- [Work to complete]:
All lines after the one containing "Arginine in place of Glu69, with", together with that line itself, should be written out exactly, down to the last line of the entries below.

[Extracted data entries]

----

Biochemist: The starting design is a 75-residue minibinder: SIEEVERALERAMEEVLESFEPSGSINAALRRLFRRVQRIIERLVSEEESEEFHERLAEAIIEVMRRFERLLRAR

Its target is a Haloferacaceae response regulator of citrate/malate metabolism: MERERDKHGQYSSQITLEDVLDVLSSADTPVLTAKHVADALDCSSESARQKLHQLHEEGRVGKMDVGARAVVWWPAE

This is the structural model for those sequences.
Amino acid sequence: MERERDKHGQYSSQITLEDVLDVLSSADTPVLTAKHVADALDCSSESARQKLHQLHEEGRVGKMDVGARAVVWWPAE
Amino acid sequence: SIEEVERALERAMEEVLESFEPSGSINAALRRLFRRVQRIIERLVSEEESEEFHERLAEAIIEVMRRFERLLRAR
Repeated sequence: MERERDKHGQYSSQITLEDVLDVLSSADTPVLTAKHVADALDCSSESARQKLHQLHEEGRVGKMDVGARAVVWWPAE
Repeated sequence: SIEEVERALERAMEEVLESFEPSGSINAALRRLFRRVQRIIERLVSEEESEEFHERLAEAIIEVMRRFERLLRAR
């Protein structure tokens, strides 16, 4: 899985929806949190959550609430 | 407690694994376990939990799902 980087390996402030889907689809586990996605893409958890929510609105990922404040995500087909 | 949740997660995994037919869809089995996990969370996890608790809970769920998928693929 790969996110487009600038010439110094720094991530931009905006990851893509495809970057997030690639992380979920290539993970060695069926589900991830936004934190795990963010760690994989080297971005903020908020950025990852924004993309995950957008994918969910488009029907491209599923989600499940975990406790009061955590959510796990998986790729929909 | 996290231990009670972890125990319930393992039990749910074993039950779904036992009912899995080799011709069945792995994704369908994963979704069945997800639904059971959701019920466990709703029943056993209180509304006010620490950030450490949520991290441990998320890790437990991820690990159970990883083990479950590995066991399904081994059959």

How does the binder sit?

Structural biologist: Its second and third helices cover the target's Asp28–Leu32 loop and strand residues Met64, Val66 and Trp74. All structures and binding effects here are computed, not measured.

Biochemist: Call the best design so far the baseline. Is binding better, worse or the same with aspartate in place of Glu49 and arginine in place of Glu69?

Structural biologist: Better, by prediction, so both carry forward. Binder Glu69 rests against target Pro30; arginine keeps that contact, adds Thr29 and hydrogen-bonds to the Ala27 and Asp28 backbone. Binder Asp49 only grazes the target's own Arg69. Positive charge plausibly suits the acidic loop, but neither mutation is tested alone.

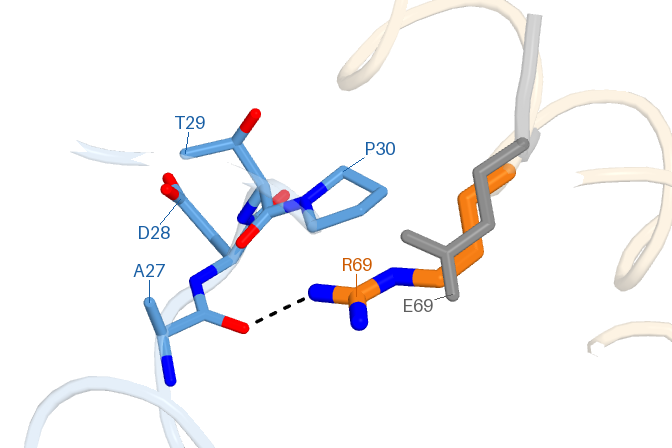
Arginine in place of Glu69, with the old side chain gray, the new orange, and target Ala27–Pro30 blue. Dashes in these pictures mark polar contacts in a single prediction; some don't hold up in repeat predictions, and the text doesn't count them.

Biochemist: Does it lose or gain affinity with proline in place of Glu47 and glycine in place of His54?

----

- [Solution below]:
Arginine in place of Glu69, with the old side chain gray, the new orange, and target Ala27–Pro30 blue. Dashes in these pictures mark polar contacts in a single prediction; some don't hold up in repeat predictions, and the text doesn't count them.

Biochemist: Does it lose or gain affinity with proline in place of Glu47 and glycine in place of His54?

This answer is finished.